Dieu, c’est aussi celui du prêtre. Très homme, le prêtre catholique, à l’instar des divinités vaudou qu’il est payé pour combattre, brutal ou miséricordieux. Il chapitre, rançonne, soutient, prêche la servilité toujours, la revendication parfois. Il exige contrition et respect. Pourquoi pas, puisque entre la sainte Vierge et les saints calendaires se glissent les lwa ? Les deux religions s’imbriquent. On peut avoir un saint patron homologué par l’Eglise apostolique et romaine et, dissimulé derrière, le mèt tèt, votre lwa favori. Agwé, Damballah, Ogou ou Legba paraissent rivaliser victorieusement avec le Père, le Fils et le Saint-Esprit. Peut-être chaque initié, chaque fidèle trouve-t-il là de quoi jongler dans un espace de liberté.
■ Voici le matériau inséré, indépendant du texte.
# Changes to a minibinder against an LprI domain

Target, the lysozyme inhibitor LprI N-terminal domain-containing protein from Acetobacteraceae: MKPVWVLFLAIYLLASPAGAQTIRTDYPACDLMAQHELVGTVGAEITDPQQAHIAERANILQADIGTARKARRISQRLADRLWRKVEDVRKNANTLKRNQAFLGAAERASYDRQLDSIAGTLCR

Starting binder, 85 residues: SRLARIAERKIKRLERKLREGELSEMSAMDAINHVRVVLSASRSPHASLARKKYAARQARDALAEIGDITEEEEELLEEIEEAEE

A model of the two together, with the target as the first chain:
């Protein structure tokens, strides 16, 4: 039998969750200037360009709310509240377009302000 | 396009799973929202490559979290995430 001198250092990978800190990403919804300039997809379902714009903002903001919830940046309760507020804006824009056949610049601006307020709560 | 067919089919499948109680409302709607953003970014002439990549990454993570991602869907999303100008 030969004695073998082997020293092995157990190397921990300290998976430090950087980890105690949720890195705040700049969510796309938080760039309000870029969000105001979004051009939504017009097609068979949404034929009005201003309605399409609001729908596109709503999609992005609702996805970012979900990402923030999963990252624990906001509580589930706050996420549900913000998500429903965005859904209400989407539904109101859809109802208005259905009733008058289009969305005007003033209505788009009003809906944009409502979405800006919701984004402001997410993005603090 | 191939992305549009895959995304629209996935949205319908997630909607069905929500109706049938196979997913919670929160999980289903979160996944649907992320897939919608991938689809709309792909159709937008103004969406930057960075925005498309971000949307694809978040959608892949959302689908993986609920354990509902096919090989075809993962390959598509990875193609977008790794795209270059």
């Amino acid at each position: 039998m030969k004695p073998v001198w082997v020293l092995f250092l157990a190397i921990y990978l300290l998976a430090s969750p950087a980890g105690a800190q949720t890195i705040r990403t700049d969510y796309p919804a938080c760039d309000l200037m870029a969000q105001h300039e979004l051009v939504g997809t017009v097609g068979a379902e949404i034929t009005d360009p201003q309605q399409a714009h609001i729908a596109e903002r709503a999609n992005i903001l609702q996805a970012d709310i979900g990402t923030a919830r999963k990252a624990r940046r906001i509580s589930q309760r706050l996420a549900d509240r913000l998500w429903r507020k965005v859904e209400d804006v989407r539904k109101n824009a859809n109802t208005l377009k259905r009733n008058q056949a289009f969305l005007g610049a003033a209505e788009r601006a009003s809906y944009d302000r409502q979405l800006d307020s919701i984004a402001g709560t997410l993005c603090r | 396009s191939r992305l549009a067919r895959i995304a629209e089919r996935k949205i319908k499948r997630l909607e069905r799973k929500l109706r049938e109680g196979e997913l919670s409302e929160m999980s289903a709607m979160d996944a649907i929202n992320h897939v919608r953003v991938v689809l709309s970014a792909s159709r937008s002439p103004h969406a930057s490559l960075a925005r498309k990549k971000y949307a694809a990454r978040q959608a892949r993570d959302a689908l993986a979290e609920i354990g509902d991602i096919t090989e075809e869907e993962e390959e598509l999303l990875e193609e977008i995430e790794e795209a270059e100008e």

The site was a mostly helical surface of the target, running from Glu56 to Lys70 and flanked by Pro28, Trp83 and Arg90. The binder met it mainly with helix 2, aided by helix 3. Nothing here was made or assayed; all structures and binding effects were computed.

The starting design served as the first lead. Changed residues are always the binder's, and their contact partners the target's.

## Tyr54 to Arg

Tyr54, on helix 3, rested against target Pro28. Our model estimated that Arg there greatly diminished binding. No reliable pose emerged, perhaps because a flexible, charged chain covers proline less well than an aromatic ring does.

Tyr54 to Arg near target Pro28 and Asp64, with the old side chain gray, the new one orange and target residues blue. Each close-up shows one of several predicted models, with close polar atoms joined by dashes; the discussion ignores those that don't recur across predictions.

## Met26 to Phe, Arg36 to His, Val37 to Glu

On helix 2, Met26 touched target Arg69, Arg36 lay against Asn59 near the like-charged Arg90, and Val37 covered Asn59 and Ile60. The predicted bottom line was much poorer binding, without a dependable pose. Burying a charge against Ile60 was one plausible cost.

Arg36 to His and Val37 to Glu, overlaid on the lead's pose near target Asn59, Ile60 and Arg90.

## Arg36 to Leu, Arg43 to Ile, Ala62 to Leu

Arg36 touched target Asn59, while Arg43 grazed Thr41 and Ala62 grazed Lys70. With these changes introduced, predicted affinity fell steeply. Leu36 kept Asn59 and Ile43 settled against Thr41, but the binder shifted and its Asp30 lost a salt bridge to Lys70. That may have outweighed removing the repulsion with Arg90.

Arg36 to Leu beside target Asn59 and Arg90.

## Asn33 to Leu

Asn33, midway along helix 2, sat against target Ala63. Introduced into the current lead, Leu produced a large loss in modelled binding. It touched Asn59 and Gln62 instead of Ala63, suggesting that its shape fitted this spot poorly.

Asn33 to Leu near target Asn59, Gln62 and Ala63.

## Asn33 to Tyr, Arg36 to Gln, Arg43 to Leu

La liberté ailleurs se confond avec l’évitement. Résister, c’est retarder l’affrontement. Avec le devoir de regarder ses chaussures, ou ses pieds nus, quand on croise plus puissant que soi. Surtout s’il s’agit des hommes en bleu, grâce à qui « l’homme au chapeau noir et aux lunettes épaisses » sait tout sur tous. Et peut tout contre chacun. Ainsi sont désignés les tonton-macoutes et Duvalier, ou plus généralement le dictateur du moment. A se demander si l’Etat vient après, ou avant les dieux. Vivre, c’est survivre, c’est souffrir, se courber sur les labours ou devant les puissants. C’est croire. Et c’est espérer, quand le parti des Démunis s’impose. Quand on règle, ou qu’on espère régler, sans économie de violence, trente ans de tyrannie féroce (1957-1986). Ce n’est pas écrit dans le texte, mais c’est Aristide qui remplace Duvalier. Et le Prophète finit par ressembler au dictateur aux grosses lunettes. Rien ne change. On leur substitue ensuite Développement, venu dans les fourgons de l’étranger. Concept ou divinité nouvelle ? Développement, développement. Rien ne change.

Eternels résistants, fatalistes et désabusés, les descendants des Mésidor et des Lafleur ? Une rage de vivre dans « un surplace existentiel », pour reprendre l’expression d’un autre écrivain haïtien, René Depestre.

Christophe Wargny

(1Yanick Lahens, Bain de Lune, Sabine Wespieser éditeur, Paris, 2014, 271 pages, 20 euros. Prix Fémina 2014.